= Information shown =
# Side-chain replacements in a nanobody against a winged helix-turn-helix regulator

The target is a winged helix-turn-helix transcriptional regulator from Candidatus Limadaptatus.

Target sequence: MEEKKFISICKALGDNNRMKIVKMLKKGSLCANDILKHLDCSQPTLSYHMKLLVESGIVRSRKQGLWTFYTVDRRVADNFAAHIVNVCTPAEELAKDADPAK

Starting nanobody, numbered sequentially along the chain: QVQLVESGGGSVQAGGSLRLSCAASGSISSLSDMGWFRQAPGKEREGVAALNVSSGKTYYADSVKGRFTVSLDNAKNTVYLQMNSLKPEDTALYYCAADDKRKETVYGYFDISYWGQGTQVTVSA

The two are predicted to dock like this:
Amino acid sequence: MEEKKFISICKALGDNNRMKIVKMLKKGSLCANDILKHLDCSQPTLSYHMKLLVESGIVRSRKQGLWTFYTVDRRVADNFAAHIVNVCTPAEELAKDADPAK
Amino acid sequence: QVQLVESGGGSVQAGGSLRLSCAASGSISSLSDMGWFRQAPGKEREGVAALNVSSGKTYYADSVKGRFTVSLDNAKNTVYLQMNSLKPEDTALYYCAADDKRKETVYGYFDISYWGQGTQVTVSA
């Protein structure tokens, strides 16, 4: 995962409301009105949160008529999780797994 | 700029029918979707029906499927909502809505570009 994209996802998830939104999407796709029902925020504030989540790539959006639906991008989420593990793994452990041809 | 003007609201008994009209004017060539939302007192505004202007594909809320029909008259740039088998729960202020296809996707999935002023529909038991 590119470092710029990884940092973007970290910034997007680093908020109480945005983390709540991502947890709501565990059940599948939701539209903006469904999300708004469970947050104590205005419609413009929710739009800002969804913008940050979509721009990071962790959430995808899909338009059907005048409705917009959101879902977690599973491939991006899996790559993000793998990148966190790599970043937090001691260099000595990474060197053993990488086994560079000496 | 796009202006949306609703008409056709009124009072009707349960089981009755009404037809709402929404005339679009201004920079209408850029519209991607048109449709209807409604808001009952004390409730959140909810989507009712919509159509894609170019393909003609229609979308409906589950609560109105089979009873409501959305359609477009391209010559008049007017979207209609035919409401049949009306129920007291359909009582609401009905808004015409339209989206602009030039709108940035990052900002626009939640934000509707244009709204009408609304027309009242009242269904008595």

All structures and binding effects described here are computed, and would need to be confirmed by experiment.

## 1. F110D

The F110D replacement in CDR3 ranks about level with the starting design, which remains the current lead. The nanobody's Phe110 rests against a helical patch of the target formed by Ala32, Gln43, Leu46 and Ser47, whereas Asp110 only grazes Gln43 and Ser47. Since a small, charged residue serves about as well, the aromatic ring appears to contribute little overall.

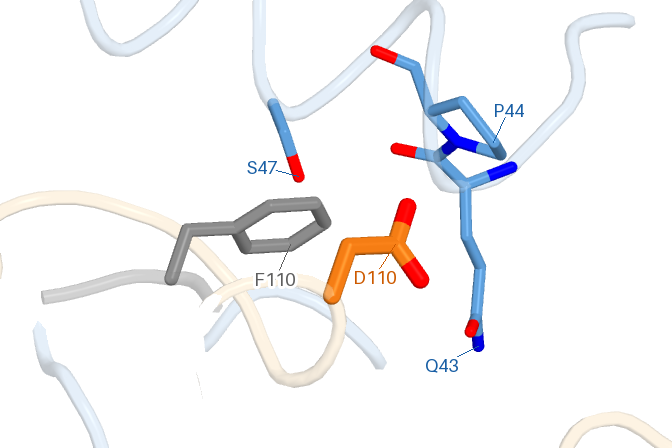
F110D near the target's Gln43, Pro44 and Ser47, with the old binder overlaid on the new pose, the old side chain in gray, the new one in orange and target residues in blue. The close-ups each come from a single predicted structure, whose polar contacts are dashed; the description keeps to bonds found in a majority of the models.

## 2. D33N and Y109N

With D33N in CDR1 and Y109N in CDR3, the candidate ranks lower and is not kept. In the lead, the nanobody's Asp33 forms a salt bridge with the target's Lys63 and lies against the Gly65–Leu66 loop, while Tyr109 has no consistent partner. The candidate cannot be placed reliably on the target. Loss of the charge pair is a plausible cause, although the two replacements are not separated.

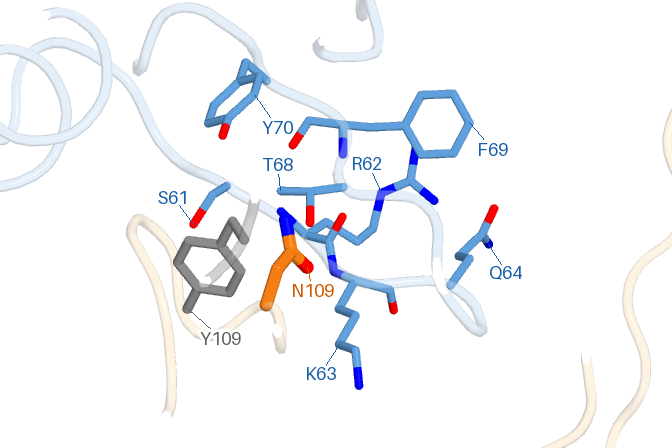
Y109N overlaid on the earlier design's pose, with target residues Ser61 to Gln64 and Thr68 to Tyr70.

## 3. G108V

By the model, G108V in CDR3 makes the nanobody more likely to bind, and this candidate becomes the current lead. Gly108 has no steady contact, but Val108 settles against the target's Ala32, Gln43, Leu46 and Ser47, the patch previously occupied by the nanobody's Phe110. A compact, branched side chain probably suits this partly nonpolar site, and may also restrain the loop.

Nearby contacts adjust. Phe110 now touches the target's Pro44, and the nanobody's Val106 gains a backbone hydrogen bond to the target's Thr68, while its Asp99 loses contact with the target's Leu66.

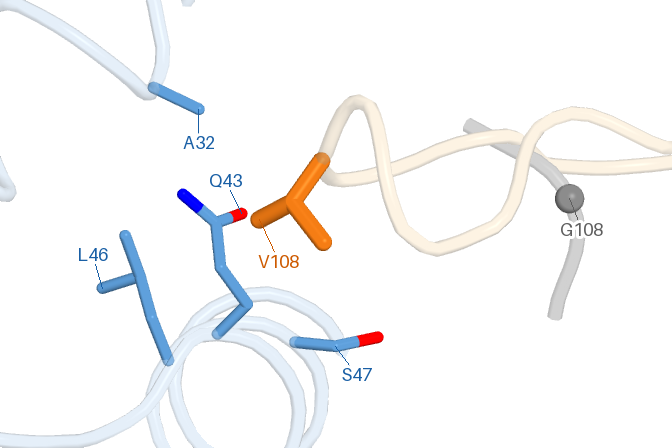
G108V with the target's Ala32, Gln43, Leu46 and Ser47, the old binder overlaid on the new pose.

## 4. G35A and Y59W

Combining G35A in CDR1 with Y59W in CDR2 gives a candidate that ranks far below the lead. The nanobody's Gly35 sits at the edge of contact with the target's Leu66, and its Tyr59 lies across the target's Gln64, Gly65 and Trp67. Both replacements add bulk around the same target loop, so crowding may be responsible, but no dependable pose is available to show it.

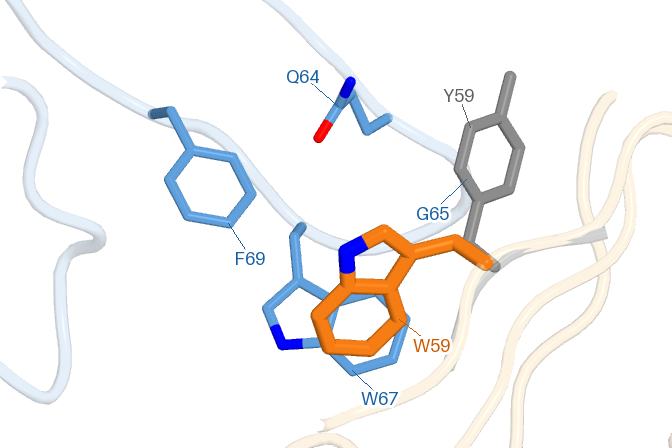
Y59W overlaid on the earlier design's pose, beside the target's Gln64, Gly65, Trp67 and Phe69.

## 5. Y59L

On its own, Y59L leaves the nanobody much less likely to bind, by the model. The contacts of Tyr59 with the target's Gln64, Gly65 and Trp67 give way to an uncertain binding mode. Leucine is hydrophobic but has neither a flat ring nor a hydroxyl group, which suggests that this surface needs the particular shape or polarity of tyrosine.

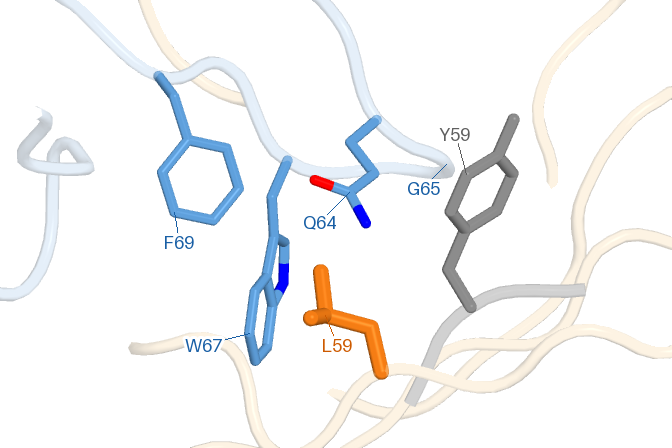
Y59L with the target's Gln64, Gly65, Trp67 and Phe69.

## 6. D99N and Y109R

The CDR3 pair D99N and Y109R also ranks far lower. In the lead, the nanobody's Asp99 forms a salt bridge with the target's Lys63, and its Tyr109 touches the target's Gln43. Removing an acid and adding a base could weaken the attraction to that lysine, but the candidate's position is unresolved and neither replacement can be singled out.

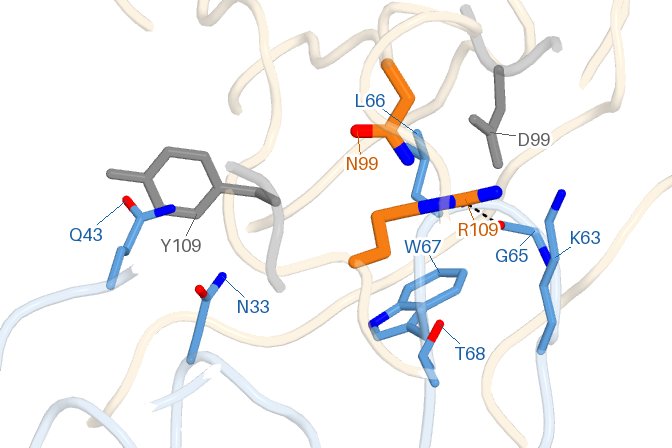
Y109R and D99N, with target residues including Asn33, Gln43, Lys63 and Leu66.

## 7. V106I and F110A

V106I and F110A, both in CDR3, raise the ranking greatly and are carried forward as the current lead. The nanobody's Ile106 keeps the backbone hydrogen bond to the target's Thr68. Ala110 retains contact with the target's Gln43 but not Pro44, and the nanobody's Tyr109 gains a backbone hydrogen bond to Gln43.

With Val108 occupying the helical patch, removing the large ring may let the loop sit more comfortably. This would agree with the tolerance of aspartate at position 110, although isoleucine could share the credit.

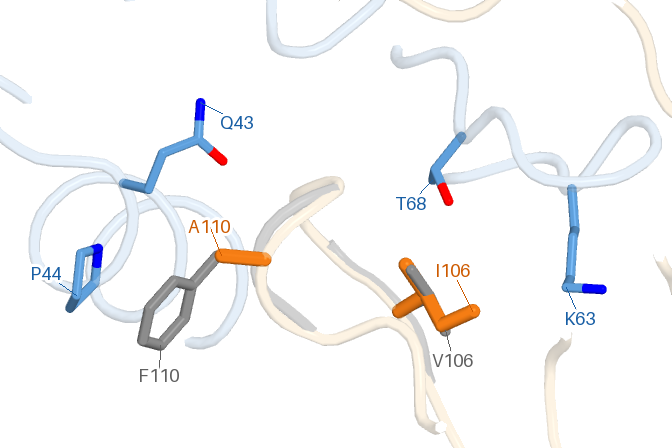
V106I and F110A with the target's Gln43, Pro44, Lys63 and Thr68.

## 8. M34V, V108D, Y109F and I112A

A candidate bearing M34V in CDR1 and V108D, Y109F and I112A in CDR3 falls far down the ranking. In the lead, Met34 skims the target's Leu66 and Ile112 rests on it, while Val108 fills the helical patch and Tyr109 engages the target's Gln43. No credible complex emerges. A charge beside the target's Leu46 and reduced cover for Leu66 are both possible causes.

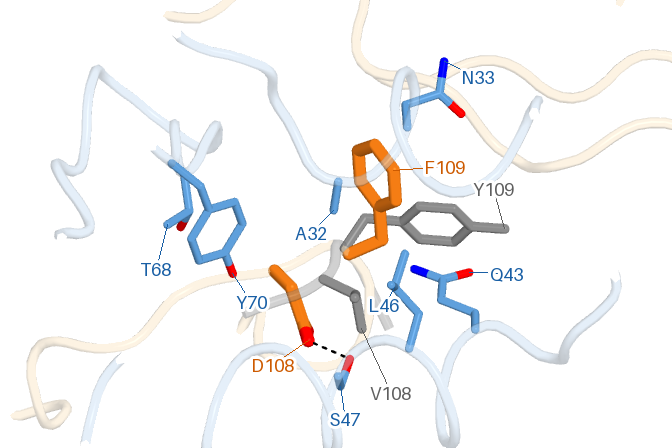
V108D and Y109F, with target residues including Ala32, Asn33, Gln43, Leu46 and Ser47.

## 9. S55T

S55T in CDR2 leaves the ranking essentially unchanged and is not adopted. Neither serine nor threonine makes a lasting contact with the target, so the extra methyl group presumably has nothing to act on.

= What you are asked to do =
Where a line contains "V106I and F110A with", begin there and transcribe every line through the last one of the records above, exactly and with no pictures.

= Expected output =
V106I and F110A with the target's Gln43, Pro44, Lys63 and Thr68.

## 8. M34V, V108D, Y109F and I112A

A candidate bearing M34V in CDR1 and V108D, Y109F and I112A in CDR3 falls far down the ranking. In the lead, Met34 skims the target's Leu66 and Ile112 rests on it, while Val108 fills the helical patch and Tyr109 engages the target's Gln43. No credible complex emerges. A charge beside the target's Leu46 and reduced cover for Leu66 are both possible causes.

V108D and Y109F, with target residues including Ala32, Asn33, Gln43, Leu46 and Ser47.

## 9. S55T

S55T in CDR2 leaves the ranking essentially unchanged and is not adopted. Neither serine nor threonine makes a lasting contact with the target, so the extra methyl group presumably has nothing to act on.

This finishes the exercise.